Entries shown
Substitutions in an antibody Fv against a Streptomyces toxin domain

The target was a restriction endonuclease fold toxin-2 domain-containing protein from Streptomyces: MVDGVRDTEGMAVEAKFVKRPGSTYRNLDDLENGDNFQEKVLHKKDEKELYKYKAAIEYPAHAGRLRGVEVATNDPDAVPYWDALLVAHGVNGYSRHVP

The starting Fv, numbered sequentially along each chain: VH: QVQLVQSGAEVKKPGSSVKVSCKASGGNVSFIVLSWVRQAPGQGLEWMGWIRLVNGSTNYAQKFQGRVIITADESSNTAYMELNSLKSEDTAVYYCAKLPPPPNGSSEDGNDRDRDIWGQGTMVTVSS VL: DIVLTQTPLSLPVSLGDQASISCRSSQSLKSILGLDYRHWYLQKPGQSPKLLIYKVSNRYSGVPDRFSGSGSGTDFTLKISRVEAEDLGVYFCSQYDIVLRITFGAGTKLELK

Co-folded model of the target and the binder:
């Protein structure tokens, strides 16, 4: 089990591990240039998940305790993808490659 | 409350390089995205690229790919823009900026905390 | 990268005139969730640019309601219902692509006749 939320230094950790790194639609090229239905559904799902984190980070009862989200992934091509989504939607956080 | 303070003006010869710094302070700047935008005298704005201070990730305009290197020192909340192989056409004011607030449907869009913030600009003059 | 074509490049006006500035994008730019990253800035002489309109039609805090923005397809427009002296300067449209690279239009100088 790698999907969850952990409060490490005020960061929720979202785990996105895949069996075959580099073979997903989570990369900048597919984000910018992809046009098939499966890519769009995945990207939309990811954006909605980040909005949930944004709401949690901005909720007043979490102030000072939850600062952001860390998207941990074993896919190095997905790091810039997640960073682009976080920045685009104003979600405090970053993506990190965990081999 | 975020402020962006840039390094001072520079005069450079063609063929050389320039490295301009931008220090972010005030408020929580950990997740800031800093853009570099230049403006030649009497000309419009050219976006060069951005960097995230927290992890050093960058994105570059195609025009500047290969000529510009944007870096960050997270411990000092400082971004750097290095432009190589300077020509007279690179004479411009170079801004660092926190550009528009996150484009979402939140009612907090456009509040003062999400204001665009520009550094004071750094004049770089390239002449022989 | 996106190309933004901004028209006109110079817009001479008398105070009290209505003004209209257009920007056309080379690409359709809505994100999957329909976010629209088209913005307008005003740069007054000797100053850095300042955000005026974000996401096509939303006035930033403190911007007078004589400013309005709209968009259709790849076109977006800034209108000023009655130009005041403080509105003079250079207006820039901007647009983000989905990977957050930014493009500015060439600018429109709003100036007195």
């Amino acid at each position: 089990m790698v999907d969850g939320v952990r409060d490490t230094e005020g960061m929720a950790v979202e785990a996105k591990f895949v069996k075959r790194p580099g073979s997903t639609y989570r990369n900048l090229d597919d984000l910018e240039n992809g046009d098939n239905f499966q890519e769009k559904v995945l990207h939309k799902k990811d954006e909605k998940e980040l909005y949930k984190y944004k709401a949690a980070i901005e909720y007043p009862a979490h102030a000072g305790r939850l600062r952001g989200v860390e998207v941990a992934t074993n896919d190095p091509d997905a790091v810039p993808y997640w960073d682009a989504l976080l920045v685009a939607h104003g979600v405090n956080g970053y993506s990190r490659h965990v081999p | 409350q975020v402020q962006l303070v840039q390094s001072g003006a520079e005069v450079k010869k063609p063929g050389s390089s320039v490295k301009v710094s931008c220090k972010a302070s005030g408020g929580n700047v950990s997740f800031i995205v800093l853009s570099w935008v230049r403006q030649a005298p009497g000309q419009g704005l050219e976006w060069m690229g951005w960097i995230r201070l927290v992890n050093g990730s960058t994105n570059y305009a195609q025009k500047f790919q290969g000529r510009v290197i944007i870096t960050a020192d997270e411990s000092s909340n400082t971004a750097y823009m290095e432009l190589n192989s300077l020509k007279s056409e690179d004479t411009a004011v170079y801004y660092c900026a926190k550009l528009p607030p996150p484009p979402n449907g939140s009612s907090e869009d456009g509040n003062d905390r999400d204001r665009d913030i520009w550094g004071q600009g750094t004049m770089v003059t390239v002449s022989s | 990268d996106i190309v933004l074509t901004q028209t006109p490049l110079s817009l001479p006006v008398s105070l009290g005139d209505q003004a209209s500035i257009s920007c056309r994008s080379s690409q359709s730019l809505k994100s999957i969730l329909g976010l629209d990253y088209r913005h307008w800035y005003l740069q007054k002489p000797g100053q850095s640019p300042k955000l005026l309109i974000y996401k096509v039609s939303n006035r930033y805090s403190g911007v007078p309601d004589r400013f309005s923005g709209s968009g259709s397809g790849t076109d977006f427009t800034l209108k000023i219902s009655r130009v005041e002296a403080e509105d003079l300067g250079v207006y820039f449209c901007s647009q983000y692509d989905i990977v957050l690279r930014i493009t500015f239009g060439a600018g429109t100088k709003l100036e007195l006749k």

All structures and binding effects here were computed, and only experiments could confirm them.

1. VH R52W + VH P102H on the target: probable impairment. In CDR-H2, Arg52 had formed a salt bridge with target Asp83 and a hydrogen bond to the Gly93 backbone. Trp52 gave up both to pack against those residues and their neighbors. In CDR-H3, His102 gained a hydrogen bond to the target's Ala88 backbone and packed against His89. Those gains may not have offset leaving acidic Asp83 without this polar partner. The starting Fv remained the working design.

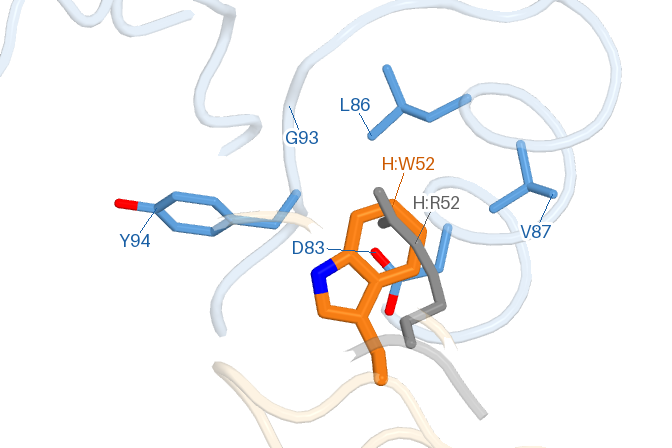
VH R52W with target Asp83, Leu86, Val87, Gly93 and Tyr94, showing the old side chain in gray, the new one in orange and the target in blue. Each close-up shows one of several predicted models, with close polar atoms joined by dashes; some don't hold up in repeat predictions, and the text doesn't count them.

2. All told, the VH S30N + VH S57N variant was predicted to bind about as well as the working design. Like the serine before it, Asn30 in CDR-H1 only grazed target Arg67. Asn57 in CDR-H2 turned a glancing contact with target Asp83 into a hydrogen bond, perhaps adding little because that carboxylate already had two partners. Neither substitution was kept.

Your assignment
Leave every picture out and copy precisely the lines from the one containing "All structures and" through the last line of the data above, both ends included.

Result of the exercise
All structures and binding effects here were computed, and only experiments could confirm them.

1. VH R52W + VH P102H on the target: probable impairment. In CDR-H2, Arg52 had formed a salt bridge with target Asp83 and a hydrogen bond to the Gly93 backbone. Trp52 gave up both to pack against those residues and their neighbors. In CDR-H3, His102 gained a hydrogen bond to the target's Ala88 backbone and packed against His89. Those gains may not have offset leaving acidic Asp83 without this polar partner. The starting Fv remained the working design.

VH R52W with target Asp83, Leu86, Val87, Gly93 and Tyr94, showing the old side chain in gray, the new one in orange and the target in blue. Each close-up shows one of several predicted models, with close polar atoms joined by dashes; some don't hold up in repeat predictions, and the text doesn't count them.

2. All told, the VH S30N + VH S57N variant was predicted to bind about as well as the working design. Like the serine before it, Asn30 in CDR-H1 only grazed target Arg67. Asn57 in CDR-H2 turned a glancing contact with target Asp83 into a hydrogen bond, perhaps adding little because that carboxylate already had two partners. Neither substitution was kept.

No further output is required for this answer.